What Is Caricature?
Derived from the Italian word caricare, meaning “to load or charge,” a caricature is an exaggerated portrait of a person or literary character. Cartoons that deliberately exaggerate a prominent feature in someone’s face are a good example of caricature. They draw attention to the most recognizable — and sometimes the least desirable — part of a person’s appearance in order to poke fun at them and deflate their self-importance.
Likewise, in literature, caricatures are exaggerated portrayals of a stereotyped character, mainly designed for comic relief. Prissy, Scarlett O’Hara’s young house slave in the novel Gone with the Wind, is a caricature with strong racist undertones; she is hysterical, incompetent, fearful, and constantly complaining.
Caricatures can be intentional. But some of the time, they occur because the author unconsciously reflects deeply held prejudices that are imbedded in his or her culture. For instance, the character of Shylock in Shakespeare’s play, The Merchant of Venice, is a caricature based on prejudicial views of the Jewish race in Renaissance society. Others, like the one of Prissy discussed above, reflect cultural views of which the author may not have been aware. Prissy is not just a racist stereotype; she is also a caricature of women in Mitchell’s own time, who were seen as frivolous and demanding.
How Do You Identify Caricature in Writing?
Caricatures may embody annoying or problematic traits in the society of the writer’s time. Ebenezer Scrooge, the main character in Dicken’s A Christmas Carol, begins the story as the caricature of a selfish capitalist. Miss Birdseye, the overly earnest philanthropist in Henry James’ The Bostonians, was thought to be a caricature of renowned social activist, Elizabeth Peabody.

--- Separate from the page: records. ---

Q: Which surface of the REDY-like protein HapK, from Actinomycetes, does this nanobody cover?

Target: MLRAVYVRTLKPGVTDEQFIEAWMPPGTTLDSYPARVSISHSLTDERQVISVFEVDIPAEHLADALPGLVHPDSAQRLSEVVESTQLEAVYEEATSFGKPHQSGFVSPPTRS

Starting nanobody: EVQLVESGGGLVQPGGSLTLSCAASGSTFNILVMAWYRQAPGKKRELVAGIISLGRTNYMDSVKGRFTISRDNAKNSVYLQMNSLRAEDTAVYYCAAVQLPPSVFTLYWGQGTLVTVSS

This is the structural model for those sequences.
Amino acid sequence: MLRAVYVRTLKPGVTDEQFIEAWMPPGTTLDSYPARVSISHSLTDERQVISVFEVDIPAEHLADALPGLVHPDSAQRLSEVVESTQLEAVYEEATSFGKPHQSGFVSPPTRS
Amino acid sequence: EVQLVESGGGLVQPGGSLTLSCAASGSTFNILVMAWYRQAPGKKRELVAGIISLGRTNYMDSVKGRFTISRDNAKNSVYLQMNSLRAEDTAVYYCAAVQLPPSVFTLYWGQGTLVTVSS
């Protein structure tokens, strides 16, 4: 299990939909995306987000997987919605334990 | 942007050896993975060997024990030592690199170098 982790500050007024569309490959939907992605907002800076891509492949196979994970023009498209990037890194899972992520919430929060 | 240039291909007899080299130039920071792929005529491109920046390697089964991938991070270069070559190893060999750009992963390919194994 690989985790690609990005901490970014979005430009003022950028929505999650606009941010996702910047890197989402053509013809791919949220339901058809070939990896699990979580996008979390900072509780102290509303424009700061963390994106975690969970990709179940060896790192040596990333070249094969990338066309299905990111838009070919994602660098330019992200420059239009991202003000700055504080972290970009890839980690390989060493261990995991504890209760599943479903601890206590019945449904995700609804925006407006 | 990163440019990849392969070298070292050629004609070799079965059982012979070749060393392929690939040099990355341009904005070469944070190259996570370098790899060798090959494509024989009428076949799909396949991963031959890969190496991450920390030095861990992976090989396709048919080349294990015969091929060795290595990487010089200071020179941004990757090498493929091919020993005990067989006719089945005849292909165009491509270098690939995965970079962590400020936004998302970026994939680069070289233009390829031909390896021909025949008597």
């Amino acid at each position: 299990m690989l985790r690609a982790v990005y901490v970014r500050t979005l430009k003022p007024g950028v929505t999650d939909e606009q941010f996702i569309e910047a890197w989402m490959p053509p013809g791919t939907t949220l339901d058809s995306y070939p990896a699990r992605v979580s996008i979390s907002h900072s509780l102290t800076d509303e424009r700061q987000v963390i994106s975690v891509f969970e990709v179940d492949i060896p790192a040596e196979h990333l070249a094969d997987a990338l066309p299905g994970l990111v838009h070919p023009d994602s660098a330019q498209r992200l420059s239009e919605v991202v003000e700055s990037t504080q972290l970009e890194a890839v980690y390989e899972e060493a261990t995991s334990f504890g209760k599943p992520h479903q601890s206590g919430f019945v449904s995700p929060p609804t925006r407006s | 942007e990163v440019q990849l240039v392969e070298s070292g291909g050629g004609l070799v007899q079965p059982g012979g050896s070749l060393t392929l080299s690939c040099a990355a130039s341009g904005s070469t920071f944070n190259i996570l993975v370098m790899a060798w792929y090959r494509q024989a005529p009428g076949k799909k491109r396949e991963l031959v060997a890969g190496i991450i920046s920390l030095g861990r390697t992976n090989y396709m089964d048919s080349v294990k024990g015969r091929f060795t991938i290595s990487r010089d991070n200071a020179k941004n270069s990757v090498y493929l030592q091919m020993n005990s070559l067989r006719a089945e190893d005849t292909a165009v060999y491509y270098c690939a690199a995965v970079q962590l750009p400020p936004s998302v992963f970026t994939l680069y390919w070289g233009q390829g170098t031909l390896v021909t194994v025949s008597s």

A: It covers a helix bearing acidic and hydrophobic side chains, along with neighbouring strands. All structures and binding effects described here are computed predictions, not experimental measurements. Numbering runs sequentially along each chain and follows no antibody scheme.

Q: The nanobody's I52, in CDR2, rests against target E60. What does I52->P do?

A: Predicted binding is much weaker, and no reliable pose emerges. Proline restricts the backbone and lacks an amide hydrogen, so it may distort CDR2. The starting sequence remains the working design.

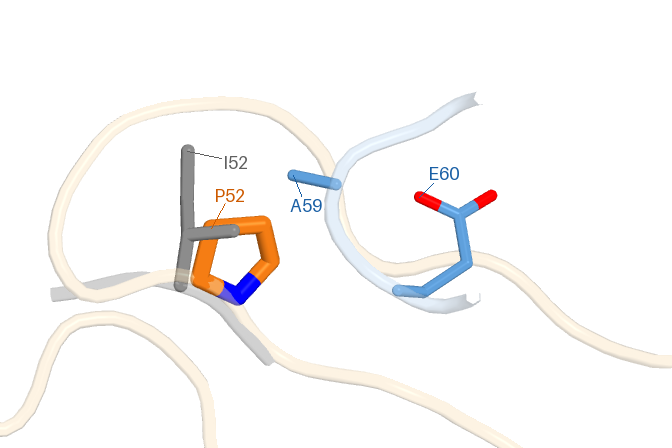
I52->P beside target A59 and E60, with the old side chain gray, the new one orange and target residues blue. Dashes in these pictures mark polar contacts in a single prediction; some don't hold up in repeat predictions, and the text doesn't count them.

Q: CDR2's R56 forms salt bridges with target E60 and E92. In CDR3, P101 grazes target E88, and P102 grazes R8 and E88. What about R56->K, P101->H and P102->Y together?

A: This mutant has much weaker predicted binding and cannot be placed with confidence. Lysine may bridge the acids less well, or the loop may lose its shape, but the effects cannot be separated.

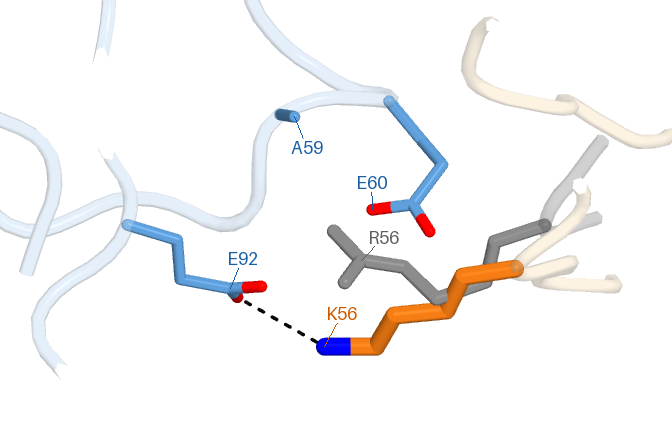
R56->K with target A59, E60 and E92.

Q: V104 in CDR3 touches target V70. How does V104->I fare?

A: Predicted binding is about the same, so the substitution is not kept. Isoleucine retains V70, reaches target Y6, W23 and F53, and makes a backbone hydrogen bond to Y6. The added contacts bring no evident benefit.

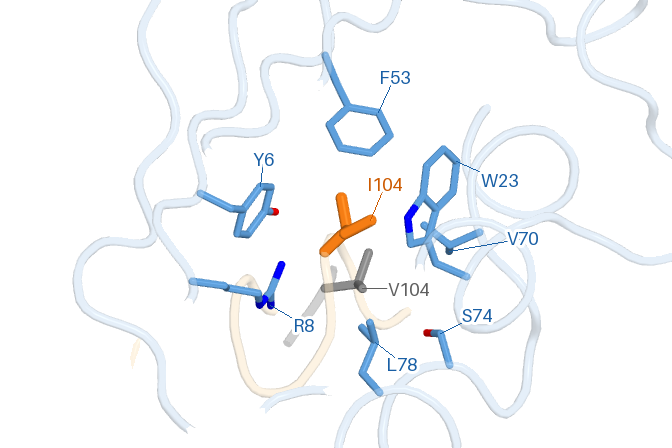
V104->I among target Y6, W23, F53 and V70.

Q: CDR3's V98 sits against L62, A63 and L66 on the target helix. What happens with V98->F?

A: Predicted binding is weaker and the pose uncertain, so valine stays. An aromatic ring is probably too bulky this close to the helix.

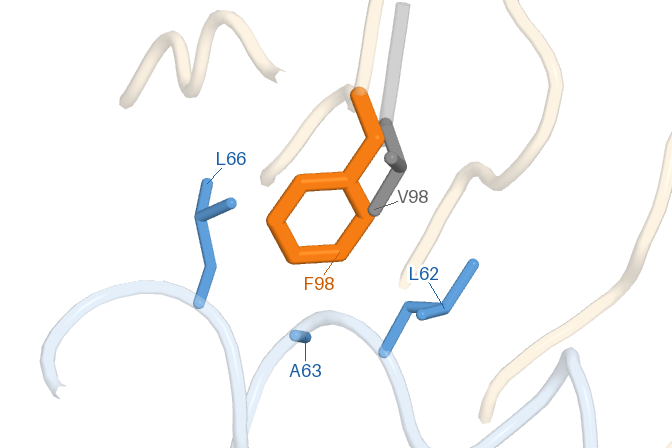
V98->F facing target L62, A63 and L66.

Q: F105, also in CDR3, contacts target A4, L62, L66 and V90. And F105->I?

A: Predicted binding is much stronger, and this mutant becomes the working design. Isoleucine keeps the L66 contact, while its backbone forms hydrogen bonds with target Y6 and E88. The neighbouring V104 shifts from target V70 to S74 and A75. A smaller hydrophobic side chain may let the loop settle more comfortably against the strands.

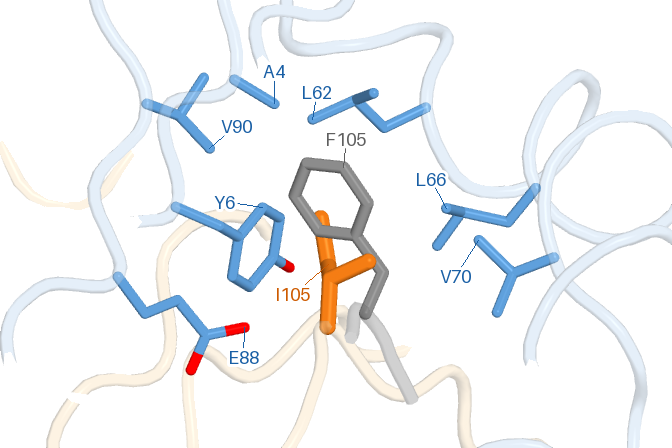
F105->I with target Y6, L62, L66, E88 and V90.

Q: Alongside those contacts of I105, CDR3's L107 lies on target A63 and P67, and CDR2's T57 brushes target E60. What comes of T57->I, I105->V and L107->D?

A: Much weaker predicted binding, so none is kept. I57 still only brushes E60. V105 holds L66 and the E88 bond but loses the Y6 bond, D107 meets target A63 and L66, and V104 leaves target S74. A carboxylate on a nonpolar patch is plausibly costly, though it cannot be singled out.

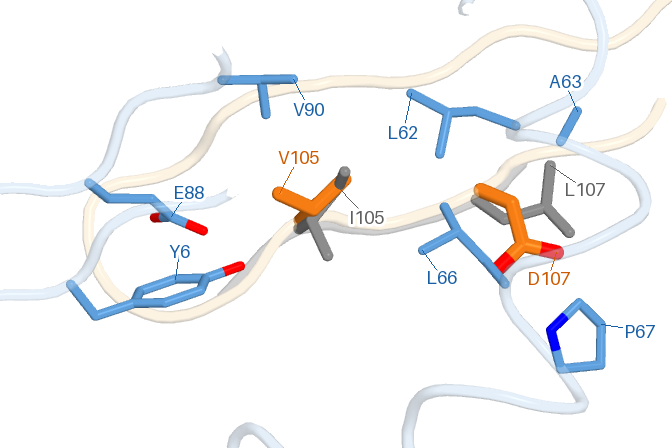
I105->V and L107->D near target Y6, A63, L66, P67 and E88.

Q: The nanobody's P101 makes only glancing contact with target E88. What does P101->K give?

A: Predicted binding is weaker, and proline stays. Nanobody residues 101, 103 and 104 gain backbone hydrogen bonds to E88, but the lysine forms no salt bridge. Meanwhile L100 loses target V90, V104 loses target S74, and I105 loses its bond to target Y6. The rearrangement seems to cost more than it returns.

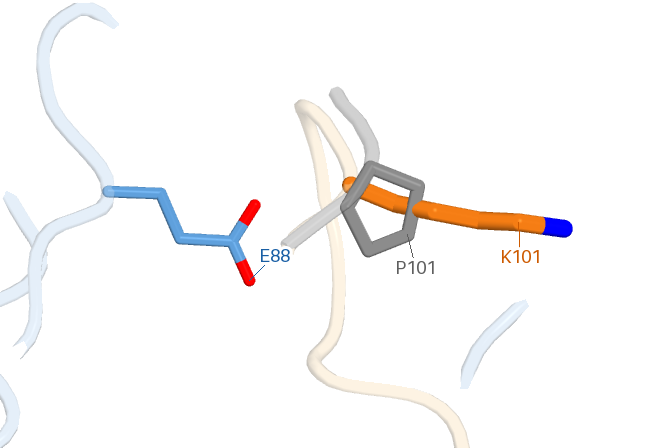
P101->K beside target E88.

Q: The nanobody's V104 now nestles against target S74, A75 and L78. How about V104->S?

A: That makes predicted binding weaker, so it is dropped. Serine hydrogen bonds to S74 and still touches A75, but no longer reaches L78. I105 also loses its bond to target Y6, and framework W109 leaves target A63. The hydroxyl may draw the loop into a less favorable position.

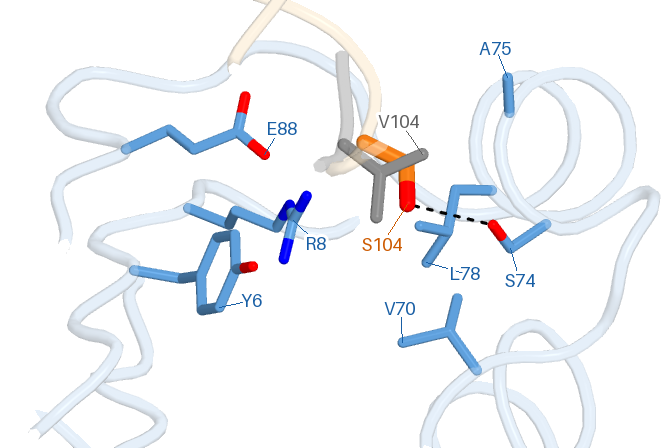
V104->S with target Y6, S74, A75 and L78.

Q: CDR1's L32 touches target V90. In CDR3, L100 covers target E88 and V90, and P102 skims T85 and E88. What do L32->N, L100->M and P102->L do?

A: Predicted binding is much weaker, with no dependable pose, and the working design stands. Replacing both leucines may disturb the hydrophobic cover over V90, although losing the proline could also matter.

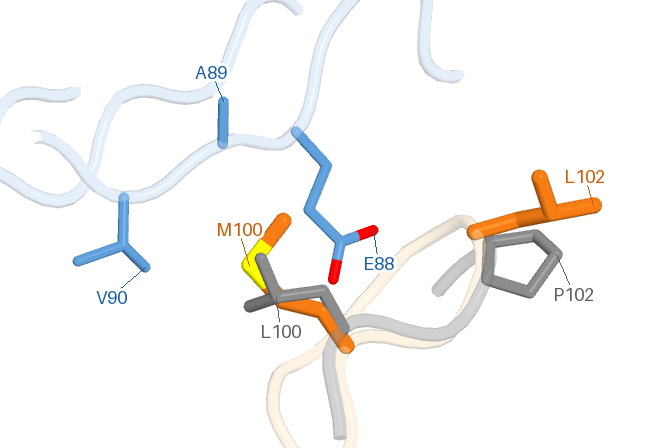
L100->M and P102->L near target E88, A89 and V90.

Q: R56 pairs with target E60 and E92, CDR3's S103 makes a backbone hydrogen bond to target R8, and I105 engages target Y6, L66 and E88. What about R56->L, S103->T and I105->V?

Sometimes writers overuse caricature, and such characters seem more like simplistic plot devices rather than brilliant social satire. The evil villain, the smarmy young businessman, the party animal — these caricatures can be dull clichés who are there simply because they are recognizable.
Examples of Caricature
1. The evil stepmother in fairy tales like Cinderella is a caricature of a cold, withholding woman.
2. Homer Simpson is a caricature of a boorish working class stiff.
3. Uncle Remus, from Disney’s Song of the South, is a caricature of Uncle Tom, the black man content with his servitude.
4. The 1970s sitcom Barney Miller featured a recurring characters named Marty and Darryl who were mere caricatures rather than a realistic portrayal of a gay couple.
5. Actor Glenn Close plays the caricature of a murderously deranged femme fatale in the movie Fatal Attraction.